START Dataset content
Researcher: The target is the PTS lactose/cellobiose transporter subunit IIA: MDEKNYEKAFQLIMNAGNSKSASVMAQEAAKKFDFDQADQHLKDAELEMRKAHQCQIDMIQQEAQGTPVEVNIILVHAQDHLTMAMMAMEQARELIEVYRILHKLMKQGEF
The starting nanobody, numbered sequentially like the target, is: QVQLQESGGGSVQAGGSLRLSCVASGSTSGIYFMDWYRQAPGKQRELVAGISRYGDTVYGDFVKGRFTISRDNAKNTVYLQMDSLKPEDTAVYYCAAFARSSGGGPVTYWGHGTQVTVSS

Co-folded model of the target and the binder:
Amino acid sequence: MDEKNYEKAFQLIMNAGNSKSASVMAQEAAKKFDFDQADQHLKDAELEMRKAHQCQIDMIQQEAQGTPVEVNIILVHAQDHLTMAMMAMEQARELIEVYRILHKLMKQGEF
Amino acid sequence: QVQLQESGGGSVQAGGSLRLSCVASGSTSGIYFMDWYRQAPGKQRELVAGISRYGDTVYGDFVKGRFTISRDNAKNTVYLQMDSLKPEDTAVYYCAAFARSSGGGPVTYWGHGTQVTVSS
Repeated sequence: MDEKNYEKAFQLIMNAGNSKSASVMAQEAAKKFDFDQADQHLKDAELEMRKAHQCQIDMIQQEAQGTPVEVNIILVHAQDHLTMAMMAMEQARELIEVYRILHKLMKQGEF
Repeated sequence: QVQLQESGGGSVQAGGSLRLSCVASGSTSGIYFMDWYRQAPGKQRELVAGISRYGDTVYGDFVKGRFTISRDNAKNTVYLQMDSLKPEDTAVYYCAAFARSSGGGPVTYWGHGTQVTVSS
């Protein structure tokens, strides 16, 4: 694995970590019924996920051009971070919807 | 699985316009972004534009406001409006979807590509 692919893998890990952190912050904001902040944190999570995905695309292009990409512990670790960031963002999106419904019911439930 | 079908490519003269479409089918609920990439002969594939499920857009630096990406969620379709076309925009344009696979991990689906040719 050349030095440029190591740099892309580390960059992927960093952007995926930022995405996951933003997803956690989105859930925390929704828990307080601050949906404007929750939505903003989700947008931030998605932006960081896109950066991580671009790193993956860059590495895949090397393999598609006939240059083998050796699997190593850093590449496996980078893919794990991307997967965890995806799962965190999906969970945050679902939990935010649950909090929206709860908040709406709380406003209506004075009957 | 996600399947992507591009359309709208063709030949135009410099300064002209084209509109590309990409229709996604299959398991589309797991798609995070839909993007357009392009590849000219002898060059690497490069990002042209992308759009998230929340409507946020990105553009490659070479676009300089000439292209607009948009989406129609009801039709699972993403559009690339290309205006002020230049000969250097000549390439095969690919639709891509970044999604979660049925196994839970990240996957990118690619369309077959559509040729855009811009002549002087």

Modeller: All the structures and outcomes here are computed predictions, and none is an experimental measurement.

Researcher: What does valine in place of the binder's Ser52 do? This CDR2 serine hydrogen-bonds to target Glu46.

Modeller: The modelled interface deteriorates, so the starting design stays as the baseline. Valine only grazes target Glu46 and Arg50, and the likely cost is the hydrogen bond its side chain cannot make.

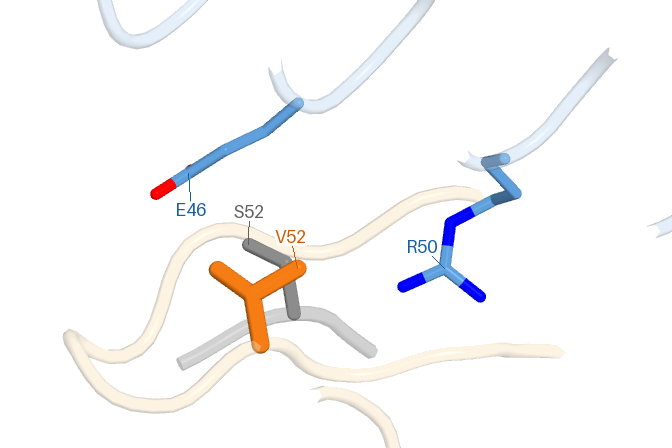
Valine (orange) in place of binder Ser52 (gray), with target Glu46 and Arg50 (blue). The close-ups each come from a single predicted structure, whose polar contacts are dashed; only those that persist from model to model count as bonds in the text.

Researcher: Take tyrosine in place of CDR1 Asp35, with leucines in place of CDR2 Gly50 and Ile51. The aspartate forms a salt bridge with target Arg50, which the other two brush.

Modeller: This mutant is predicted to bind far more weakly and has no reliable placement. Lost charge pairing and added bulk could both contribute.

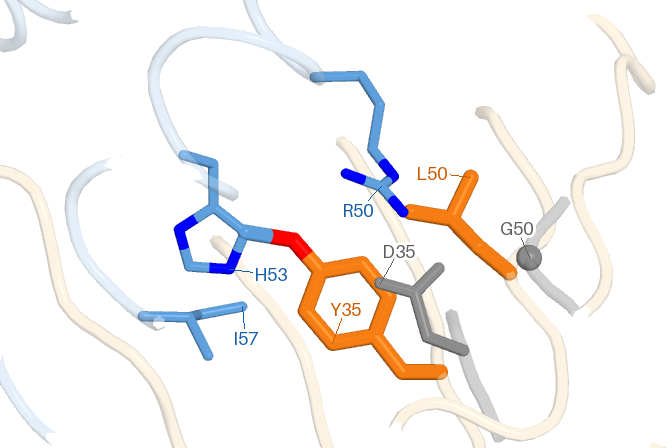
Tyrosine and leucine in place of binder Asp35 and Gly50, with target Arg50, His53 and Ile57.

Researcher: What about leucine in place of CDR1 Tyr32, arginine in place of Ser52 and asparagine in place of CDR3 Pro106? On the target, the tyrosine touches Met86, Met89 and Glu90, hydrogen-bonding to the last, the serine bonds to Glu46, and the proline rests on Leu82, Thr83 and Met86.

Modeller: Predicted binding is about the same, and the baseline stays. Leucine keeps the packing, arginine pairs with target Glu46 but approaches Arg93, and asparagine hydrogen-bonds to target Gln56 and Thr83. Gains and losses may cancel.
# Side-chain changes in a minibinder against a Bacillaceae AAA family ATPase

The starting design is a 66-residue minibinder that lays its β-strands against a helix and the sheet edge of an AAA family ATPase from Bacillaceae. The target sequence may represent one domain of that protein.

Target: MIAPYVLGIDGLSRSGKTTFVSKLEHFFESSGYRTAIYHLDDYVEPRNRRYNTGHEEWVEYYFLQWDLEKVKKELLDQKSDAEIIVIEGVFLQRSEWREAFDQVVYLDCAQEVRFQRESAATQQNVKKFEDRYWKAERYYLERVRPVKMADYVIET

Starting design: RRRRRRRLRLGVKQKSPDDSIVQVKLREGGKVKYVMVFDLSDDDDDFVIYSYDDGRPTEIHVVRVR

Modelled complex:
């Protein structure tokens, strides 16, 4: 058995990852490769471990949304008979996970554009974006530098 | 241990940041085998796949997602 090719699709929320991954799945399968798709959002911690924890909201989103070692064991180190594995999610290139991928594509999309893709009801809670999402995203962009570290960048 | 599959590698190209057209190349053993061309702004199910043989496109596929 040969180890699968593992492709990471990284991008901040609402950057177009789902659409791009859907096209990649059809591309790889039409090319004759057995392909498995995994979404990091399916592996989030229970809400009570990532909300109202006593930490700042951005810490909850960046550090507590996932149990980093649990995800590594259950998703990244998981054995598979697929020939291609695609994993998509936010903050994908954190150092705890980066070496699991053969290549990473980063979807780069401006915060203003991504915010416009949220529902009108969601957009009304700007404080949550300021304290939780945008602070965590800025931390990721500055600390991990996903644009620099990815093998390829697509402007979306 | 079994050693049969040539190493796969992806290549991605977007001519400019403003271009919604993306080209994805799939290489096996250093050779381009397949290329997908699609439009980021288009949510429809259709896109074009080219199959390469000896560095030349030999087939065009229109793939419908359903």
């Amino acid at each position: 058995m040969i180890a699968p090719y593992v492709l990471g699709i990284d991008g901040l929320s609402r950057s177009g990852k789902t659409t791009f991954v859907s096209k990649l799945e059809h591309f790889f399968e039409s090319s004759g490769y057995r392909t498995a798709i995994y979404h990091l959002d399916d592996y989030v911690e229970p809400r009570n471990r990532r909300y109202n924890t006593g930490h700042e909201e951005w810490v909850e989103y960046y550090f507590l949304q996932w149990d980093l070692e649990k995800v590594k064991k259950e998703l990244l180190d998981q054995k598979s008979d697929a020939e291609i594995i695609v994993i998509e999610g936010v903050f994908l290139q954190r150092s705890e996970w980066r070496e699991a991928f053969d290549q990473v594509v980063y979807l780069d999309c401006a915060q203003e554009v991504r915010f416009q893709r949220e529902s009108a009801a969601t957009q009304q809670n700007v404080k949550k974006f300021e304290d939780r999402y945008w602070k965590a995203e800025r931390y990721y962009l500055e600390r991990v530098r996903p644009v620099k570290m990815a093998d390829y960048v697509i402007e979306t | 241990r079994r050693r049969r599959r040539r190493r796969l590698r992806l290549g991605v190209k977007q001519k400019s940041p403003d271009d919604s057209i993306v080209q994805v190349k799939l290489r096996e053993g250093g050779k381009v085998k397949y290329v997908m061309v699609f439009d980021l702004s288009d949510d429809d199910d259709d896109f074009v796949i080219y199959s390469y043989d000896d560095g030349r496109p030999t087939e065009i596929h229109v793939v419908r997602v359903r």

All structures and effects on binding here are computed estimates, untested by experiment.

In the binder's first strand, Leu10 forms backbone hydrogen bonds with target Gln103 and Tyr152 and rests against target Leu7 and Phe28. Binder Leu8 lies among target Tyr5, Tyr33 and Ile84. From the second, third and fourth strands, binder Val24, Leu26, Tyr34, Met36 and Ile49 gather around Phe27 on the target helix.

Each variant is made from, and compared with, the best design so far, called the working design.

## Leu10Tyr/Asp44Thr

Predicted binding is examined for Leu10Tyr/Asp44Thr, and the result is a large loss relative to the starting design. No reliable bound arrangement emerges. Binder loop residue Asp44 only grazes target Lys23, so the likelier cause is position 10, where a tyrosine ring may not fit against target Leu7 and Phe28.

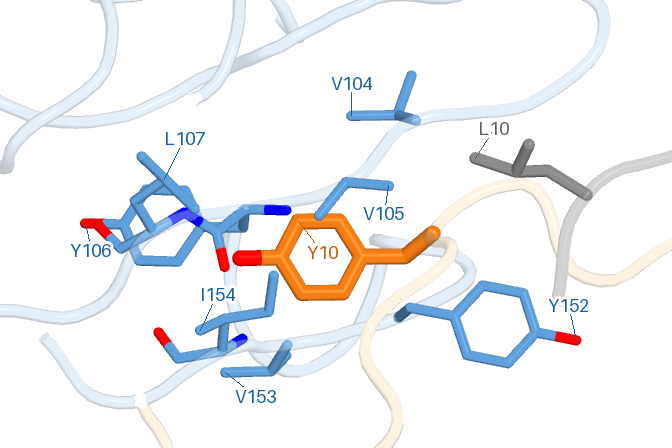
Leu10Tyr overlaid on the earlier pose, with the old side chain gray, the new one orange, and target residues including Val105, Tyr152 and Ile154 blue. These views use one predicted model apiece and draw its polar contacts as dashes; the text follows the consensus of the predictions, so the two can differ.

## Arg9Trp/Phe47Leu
END Dataset content
▶ _What you should do_:
The result is a copy of every line above where the word "helix" shows up.

▶ _Solution to the exercise_:
The starting design is a 66-residue minibinder that lays its β-strands against a helix and the sheet edge of an AAA family ATPase from Bacillaceae. The target sequence may represent one domain of that protein.
In the binder's first strand, Leu10 forms backbone hydrogen bonds with target Gln103 and Tyr152 and rests against target Leu7 and Phe28. Binder Leu8 lies among target Tyr5, Tyr33 and Ile84. From the second, third and fourth strands, binder Val24, Leu26, Tyr34, Met36 and Ile49 gather around Phe27 on the target helix.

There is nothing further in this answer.